The allowance of the motion to strike out the special appearance entered by the attorneys of the insurance company for the defendant was not error. The record discloses no ground for a special appearance, nor that any was ever set out in the paper purporting to be a special appearance. This was a common law action to which only the plaintiff and the defendant parties. The judge had the power to refuse to permit attorneys to wear the cloak of a special appearance without justification. The circumstances are quite different from cases where a special appearance is proper. See for example Cheshire National Bank v. Jaynes, 224 Mass. 14, 19; Reynolds v. Missouri, Kansas & Texas Railway, 224 Mass. 379. The mere fact that they were attorneys for the insurance cbmpany gave them no right to appear specially when the terms of the policy of insurance conferred upon them the express right to appear generally. The case at bar bears no resemblance to Winch v. Hosmer, 122 Mass. 438, upon which reliance is placed.

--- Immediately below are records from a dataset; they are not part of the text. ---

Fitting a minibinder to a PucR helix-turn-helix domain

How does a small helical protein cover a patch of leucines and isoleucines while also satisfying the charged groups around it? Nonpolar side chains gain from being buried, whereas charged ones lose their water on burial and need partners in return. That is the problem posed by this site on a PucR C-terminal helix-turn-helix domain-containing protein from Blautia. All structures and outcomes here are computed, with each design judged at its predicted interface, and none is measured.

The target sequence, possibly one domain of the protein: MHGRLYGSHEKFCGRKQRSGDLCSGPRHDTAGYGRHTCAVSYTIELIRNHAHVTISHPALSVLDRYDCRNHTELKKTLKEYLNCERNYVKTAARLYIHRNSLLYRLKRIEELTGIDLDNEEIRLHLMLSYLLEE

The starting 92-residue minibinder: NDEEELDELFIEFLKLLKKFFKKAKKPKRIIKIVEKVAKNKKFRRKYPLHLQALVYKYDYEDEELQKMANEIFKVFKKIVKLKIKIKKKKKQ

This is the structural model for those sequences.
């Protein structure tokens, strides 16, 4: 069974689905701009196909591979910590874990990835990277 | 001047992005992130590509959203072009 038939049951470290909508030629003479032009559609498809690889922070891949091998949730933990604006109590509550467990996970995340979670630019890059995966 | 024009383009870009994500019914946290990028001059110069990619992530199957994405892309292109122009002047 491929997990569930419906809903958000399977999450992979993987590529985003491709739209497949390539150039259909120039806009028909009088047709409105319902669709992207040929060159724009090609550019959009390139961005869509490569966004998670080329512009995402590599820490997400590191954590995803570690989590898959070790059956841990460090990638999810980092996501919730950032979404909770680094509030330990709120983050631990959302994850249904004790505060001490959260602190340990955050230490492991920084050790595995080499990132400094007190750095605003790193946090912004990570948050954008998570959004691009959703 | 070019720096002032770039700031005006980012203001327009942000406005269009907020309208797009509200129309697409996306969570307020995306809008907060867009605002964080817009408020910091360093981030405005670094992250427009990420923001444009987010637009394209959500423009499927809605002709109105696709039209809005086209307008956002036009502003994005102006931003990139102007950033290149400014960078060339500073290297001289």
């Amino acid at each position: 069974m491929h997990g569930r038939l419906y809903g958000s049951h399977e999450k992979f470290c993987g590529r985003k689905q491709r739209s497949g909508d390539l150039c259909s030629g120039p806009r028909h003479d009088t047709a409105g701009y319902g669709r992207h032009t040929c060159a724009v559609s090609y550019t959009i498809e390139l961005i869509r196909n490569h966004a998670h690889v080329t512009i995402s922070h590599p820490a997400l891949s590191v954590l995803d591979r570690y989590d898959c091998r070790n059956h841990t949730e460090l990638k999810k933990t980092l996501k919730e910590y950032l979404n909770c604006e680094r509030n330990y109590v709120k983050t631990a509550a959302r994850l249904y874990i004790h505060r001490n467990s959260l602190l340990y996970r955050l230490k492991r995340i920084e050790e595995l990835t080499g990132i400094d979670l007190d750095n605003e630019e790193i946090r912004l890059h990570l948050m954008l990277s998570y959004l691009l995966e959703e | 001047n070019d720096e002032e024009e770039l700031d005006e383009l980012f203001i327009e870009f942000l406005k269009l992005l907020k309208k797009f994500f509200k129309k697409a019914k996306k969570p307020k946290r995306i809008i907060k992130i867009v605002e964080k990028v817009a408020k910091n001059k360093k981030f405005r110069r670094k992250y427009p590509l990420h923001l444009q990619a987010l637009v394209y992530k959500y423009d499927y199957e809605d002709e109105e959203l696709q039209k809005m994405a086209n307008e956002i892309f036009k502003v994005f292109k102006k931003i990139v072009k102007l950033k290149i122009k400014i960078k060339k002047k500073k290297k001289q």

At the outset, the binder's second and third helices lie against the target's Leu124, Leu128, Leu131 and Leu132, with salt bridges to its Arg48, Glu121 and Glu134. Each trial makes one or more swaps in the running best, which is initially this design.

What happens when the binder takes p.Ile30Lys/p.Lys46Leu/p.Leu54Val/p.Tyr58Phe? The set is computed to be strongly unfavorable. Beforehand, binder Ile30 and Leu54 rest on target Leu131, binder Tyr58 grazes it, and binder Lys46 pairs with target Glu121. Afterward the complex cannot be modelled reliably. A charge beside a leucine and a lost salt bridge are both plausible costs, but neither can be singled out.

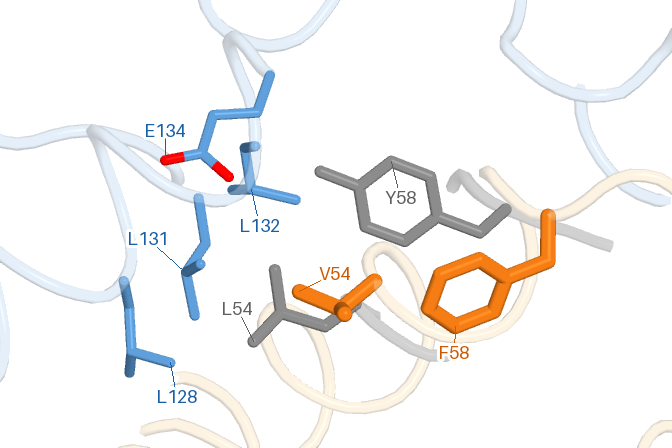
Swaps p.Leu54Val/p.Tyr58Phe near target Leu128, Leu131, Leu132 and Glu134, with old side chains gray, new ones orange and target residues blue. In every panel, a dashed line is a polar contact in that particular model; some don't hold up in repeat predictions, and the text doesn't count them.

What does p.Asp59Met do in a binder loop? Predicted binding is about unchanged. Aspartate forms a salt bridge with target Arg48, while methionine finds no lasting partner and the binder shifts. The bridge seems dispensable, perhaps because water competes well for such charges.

The filing of the several motions by these attorneys in the name of the defendant was or might have been treated in effect a general appearance. Karrick v. Trask, 238 Mass. 476. Britton v. Goodman, 235 Mass. 471, 475.

There is nothing in the record to show any error of law in granting the petition to vacate the judgment. The power to vacate a judgment and set aside a verdict upon which it is founded is conferred by R. L. c. 193, §§ 15, 16 and 17. The granting of a petition to that end ordinarily rests largely in sound judicial discretion. ’ Hunt v. Simester, 223 Mass. 489, 492. Marsch v. *424Southern New England Railroad, 235 Mass. 304. Porter v. Travelers Ins. Co. 236 Mass. 524. There is nothing in this record to show abuse of discretion. The allowance of the petition may have afforded the plaintiff the only practicable means of enforcing the collection of any judgment which he might ultimately recover. While of course the writ of review or vacation of judgment should be allowed sparingly and only for the purpose of furthering the ends of justice, and not to relieve against slovenly preparation or careless trial of causes, there is no principle of law which forbade the granting of the petition in the case at bar. Sylvester v. Hubley, 157 Mass. 306. Soper v. Manning, 158 Mass. 381. Cutler v. Rice, 14 Pick. 494.

There was no error in the denial of the several requests for rulings. Whether the jdaintiff was entitled to recover upon all the evidence was a pure question of fact.

Request numbered five was for a finding of fact. The judge could not be required to make findings of fact in an action at law. No principle,was involved akin to that applied in John Hetherington & Sons, Ltd. v. William Firth Co. 210 Mass. 8, 17, 18.

There is upon the record no error of law which affects the substantial rights of the parties or which vitiates in any particular the result reached in the Superior Court.